舌の根元の部分には迷走神経が、そして根元に近い部分には舌咽神経、舌の中央部には舌神経(下顎神経)、舌先には鼓索神経(顔面神経)がきています。
このうち、味を感じる舌の中央部から舌先にきている舌神経は一般の知覚を、鼓索神経は味覚を感じることができます。

舌先では甘味を、舌先から側面に関しては塩味、舌の側面では酸味、舌の中央やや奥では苦味を強く感じます。

舌を出して鏡で見てみると、小さな盛り上がりがたくさんあるかと思います。ちょうど凸凹でザラザラした感じで、この盛り上がりは乳頭(にゅうとう)と呼ばれています。
この舌にある乳頭は全部で4種類あります。舌の奥のほうに逆V字形に並んでいる大型の乳頭は有郭乳頭(ゆうかくにゅうとう)、舌の奥側面にある葉状乳頭(ようじょうにゅうとう)、舌の中央部にみられる赤い点状の茸状乳頭(じじょうにゅうとう)、舌先には糸状乳頭が存在していますがこれは味覚には関与していません。

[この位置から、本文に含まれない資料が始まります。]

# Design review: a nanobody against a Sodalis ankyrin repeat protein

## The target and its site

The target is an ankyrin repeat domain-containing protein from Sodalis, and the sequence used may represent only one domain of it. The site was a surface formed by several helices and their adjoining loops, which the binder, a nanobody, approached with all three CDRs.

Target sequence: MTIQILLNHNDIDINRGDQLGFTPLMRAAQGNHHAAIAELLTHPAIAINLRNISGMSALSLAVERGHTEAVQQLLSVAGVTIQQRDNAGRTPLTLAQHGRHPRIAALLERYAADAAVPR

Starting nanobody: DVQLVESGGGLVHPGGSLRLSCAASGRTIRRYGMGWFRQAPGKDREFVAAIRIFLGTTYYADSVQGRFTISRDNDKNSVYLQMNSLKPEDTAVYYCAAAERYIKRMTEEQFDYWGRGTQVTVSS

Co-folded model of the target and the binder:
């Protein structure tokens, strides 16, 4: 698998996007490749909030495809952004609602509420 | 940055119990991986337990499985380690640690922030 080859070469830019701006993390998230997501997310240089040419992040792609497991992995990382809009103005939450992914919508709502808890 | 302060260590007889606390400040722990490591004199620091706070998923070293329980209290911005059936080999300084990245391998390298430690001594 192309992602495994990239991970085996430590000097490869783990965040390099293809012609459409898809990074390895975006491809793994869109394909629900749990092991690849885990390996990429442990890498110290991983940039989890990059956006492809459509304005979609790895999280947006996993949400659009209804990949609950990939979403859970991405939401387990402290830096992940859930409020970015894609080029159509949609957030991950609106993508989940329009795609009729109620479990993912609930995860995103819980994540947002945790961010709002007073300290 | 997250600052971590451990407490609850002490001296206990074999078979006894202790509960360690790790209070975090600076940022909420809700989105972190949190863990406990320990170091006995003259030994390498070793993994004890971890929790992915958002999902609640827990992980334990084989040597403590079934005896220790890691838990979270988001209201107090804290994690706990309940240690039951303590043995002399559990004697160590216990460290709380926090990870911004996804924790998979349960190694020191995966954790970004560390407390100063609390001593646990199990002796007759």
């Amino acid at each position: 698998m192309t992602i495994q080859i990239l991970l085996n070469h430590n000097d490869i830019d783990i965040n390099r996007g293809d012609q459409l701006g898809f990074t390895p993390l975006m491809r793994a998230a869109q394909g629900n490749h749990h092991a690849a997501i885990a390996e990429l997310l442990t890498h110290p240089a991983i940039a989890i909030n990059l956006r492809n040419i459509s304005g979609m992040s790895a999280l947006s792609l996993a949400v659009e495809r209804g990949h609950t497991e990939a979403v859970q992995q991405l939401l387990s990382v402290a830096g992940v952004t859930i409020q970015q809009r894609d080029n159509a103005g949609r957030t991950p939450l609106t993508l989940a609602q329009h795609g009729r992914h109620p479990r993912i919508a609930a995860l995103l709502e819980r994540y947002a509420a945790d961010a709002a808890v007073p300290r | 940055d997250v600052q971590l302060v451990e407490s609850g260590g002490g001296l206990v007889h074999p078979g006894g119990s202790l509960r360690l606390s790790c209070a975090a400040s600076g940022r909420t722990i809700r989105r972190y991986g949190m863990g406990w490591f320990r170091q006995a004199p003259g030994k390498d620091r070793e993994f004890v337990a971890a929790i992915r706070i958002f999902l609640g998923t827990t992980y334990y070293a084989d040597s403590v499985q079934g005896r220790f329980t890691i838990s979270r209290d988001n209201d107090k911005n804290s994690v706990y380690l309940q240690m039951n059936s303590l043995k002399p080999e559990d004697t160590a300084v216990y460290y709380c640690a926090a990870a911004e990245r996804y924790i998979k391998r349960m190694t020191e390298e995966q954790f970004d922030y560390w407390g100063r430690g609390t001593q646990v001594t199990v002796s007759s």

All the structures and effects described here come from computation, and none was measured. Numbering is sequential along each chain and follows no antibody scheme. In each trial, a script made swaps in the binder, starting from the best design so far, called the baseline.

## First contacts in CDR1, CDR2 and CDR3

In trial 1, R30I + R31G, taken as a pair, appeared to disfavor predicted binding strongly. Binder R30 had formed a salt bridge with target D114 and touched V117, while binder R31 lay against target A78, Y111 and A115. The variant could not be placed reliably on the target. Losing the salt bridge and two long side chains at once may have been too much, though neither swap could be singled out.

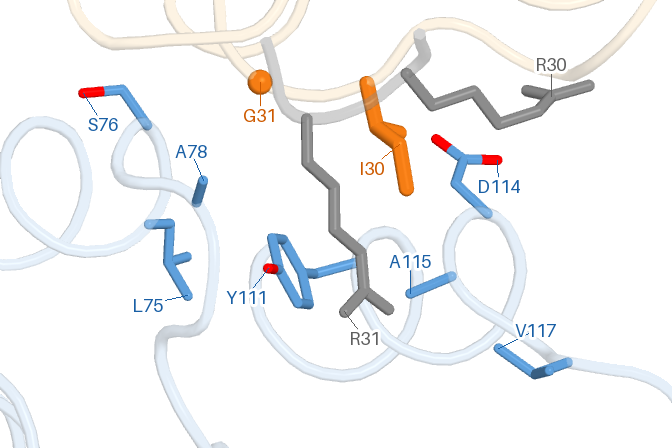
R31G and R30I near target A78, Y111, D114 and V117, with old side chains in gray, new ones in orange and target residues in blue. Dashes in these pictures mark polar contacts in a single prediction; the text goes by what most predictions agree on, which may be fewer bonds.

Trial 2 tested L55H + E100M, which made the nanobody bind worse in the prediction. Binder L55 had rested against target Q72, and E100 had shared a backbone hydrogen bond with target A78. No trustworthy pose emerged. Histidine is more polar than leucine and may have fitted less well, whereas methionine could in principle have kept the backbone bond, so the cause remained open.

乳頭の一部には、味蕾(みらい)という味覚を感じる組織があ、幅20~40μm、長さ70μmの紡錘形をしていて、先端は味孔(みこう)が開いています。この味蕾1個の中には30~80個の味細胞があり、これが味覚神経とつながっていて味を感じます。この味細胞は先端に微絨毛があり、味細胞の細胞膜には味覚を感じるための受容体・チェンネルがあります。そして舌細胞の寿命は約10日ですが、そのため多少舌をヤケドしたり舌を噛んでも大丈夫なのです。

■舌以外にも存在する味蕾
味蕾は舌以外にも咽頭フタや軟口蓋などにも存在していて、そこには舌咽神経がきています。
実は味覚には順応性があり、同じ場所に同じ刺激が与えられ続けると、刺激を感じなくなります。味覚はこの順応性が速いと言われていて、食物が同じ場所にあると、そのうち味を感じなくなってしまいます。人が食べ物を食べるときに舌を動かして口の中で場所を変えているのは味覚を持続するためと言えるでしょう。

■子供は苦味を感じやすい
よく大人になってからは食べれるけど、子供のころにニンジンやピーマンが嫌いだったという人がいるかと思います。実は子供のころは味蕾の数が大人より多くなっていて、その分、味に敏感とも言えます。
味蕾の数は個人差があるが、7,000〜9,000個程度ありますが、子供はこの約1.3倍の味蕾があるといいます。
苦味を強く感じるというのは、体にとって刺激があるものは危険という本能的なもので、甘味よりも酸味や苦味に反応しやすいのかもしれません。